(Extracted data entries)
......
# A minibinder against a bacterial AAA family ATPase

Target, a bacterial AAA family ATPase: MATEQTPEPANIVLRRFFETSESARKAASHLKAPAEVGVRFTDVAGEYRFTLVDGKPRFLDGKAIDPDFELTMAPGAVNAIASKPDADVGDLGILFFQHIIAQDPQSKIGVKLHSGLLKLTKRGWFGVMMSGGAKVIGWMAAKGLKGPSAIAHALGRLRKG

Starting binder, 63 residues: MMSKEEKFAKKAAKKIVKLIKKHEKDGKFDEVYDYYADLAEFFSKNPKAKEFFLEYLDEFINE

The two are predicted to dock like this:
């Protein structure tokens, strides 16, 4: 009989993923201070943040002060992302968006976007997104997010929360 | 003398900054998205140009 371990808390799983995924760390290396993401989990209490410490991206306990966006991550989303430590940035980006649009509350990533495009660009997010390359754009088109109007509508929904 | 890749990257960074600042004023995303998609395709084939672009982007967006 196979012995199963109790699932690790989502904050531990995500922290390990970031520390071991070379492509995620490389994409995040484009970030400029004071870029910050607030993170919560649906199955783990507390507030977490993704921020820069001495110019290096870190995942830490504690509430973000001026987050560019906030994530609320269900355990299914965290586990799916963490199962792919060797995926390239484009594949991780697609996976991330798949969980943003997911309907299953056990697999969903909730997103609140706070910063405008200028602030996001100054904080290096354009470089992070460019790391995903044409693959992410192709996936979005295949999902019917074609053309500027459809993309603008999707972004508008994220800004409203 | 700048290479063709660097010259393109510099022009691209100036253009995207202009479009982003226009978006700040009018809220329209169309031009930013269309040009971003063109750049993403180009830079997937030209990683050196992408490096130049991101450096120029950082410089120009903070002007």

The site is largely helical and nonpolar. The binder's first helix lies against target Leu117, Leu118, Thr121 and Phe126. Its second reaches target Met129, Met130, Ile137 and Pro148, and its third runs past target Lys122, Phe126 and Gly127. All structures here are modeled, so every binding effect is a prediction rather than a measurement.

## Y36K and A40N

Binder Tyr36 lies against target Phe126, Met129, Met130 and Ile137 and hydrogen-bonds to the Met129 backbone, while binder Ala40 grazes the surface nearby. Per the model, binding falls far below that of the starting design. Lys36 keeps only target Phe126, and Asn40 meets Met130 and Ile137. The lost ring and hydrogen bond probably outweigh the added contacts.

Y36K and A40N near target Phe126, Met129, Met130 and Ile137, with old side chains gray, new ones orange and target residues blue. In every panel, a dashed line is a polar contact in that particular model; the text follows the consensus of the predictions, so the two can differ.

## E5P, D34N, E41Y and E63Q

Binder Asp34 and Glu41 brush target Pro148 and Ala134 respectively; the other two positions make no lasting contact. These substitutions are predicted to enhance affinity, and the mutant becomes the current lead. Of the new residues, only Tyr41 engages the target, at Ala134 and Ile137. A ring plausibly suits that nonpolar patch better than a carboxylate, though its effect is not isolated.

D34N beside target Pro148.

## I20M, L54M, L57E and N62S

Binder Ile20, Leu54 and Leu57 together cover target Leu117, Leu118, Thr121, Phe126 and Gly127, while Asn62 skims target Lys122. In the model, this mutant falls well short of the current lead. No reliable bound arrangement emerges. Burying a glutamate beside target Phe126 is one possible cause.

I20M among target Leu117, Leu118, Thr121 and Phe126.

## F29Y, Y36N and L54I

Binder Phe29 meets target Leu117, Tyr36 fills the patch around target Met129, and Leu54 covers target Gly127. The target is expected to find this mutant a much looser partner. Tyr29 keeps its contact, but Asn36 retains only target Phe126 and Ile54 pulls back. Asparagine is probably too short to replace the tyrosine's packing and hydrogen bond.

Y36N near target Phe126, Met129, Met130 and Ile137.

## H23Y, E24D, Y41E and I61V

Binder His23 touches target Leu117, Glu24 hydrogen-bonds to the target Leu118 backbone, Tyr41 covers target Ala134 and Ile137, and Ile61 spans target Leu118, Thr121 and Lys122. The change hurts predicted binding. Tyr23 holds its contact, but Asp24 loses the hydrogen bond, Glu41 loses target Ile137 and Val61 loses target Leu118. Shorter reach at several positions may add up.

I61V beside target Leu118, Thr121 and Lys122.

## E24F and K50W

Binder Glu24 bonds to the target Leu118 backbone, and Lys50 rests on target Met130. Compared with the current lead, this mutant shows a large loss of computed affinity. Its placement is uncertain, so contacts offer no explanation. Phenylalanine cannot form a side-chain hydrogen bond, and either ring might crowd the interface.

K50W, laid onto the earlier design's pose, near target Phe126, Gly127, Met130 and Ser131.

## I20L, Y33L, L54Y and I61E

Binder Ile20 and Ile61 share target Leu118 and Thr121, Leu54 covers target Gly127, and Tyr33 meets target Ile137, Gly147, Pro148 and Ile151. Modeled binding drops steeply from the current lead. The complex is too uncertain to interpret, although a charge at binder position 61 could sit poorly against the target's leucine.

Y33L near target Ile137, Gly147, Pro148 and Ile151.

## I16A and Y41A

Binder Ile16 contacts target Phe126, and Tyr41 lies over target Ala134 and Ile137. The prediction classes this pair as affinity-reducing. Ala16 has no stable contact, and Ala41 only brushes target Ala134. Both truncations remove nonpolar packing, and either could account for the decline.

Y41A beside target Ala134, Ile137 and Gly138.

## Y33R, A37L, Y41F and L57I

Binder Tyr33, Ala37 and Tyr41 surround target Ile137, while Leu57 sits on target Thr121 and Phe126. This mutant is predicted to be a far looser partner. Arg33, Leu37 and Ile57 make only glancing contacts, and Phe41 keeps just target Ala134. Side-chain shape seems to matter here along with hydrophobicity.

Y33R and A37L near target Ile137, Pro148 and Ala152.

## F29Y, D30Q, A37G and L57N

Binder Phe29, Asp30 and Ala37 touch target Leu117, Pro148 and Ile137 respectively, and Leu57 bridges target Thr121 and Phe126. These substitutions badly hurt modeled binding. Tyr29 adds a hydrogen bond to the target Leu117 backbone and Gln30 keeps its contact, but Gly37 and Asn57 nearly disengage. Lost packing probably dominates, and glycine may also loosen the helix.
......
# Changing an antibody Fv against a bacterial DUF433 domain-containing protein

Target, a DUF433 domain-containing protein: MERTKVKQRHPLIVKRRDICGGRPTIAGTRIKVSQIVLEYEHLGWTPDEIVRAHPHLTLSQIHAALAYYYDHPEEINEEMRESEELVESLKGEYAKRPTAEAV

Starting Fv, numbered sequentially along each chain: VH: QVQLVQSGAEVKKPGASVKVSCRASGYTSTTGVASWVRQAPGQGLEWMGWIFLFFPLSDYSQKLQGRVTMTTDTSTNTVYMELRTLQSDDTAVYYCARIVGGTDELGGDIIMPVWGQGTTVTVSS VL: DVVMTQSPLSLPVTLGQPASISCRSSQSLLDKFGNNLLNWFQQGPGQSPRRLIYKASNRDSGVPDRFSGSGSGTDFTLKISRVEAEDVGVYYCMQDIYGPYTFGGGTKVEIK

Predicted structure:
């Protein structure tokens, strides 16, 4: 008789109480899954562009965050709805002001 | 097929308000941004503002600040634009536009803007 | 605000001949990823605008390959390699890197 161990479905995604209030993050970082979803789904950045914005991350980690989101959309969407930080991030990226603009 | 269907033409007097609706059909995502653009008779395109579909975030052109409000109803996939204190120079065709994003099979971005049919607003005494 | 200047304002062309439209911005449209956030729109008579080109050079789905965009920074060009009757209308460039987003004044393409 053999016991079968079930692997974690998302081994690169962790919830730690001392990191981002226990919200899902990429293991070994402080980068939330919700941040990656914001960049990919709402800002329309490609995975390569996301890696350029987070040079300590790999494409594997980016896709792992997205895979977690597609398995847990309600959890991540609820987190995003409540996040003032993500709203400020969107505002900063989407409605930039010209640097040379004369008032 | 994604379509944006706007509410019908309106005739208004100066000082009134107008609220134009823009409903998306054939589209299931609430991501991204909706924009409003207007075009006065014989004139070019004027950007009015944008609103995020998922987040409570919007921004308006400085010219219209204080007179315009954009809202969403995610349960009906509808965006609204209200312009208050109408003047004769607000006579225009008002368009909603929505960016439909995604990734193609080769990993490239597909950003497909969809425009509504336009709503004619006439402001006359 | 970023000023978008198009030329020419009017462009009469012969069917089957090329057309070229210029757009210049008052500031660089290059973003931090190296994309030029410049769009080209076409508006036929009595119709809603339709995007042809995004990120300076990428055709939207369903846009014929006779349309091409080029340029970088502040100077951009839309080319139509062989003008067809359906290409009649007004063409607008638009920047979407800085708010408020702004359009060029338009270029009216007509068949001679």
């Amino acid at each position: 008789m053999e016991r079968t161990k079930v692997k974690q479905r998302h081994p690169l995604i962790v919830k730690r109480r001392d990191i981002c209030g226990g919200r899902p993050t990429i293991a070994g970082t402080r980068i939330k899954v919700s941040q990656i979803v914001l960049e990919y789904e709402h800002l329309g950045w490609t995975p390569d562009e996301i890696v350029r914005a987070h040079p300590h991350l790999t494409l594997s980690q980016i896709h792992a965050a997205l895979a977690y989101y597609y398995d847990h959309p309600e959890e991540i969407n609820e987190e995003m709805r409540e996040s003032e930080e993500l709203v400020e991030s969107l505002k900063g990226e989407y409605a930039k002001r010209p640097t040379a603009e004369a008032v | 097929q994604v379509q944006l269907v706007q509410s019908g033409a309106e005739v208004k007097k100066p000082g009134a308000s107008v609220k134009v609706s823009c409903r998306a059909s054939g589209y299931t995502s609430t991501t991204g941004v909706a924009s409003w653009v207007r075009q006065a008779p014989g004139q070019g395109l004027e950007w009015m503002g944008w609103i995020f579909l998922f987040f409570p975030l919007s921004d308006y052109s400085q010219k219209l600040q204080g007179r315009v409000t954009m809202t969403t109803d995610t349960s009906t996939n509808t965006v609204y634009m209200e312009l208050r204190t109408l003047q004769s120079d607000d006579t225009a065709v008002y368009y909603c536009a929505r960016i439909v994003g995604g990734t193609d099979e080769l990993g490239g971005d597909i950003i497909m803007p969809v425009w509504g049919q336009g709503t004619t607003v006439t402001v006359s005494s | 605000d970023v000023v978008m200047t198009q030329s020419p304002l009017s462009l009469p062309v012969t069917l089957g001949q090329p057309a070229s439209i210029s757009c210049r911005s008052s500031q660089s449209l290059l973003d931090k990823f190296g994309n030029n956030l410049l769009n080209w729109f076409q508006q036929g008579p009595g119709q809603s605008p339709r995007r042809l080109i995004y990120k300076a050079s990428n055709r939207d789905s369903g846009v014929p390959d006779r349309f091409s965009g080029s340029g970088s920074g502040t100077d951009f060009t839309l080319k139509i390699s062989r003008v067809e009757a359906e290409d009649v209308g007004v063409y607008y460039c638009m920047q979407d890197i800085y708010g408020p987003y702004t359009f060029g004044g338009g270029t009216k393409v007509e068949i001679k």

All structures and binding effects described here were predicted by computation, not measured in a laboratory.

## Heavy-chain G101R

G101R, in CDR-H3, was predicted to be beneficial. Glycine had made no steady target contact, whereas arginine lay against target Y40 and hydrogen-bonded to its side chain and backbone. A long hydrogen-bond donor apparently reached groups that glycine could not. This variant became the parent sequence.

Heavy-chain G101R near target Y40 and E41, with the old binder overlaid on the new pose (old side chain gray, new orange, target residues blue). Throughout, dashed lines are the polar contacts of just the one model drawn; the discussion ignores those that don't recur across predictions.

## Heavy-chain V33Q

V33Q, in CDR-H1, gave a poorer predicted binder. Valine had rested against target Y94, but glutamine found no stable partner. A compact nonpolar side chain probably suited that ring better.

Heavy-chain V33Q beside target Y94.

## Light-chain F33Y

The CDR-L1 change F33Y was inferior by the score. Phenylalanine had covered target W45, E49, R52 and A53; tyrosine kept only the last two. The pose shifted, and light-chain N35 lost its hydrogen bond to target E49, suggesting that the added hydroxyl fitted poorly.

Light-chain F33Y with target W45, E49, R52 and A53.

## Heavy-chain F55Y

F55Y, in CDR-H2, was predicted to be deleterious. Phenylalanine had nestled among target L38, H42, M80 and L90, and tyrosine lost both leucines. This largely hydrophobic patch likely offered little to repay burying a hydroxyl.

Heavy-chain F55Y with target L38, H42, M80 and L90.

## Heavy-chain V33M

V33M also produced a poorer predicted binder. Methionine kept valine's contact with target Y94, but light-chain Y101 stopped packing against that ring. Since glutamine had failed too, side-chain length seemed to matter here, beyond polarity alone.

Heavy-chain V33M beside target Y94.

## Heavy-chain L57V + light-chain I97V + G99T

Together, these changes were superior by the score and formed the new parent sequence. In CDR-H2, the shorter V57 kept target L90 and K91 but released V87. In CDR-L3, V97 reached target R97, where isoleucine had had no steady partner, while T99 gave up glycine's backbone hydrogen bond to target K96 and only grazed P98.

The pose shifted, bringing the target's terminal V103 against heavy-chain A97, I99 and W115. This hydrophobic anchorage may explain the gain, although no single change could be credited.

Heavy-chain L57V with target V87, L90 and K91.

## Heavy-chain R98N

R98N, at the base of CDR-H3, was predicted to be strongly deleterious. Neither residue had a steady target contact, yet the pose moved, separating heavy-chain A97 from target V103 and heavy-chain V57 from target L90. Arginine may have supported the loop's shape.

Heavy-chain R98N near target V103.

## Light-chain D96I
......
Assigned task → From the entries above, print the lines beginning at the one with "Heavy-chain F55Y with" and stopping after the one with "Together, these changes", exactly as written and with nothing else.

Answer to this problem →
Heavy-chain F55Y with target L38, H42, M80 and L90.

## Heavy-chain V33M

V33M also produced a poorer predicted binder. Methionine kept valine's contact with target Y94, but light-chain Y101 stopped packing against that ring. Since glutamine had failed too, side-chain length seemed to matter here, beyond polarity alone.

Heavy-chain V33M beside target Y94.

## Heavy-chain L57V + light-chain I97V + G99T

Together, these changes were superior by the score and formed the new parent sequence. In CDR-H2, the shorter V57 kept target L90 and K91 but released V87. In CDR-L3, V97 reached target R97, where isoleucine had had no steady partner, while T99 gave up glycine's backbone hydrogen bond to target K96 and only grazed P98.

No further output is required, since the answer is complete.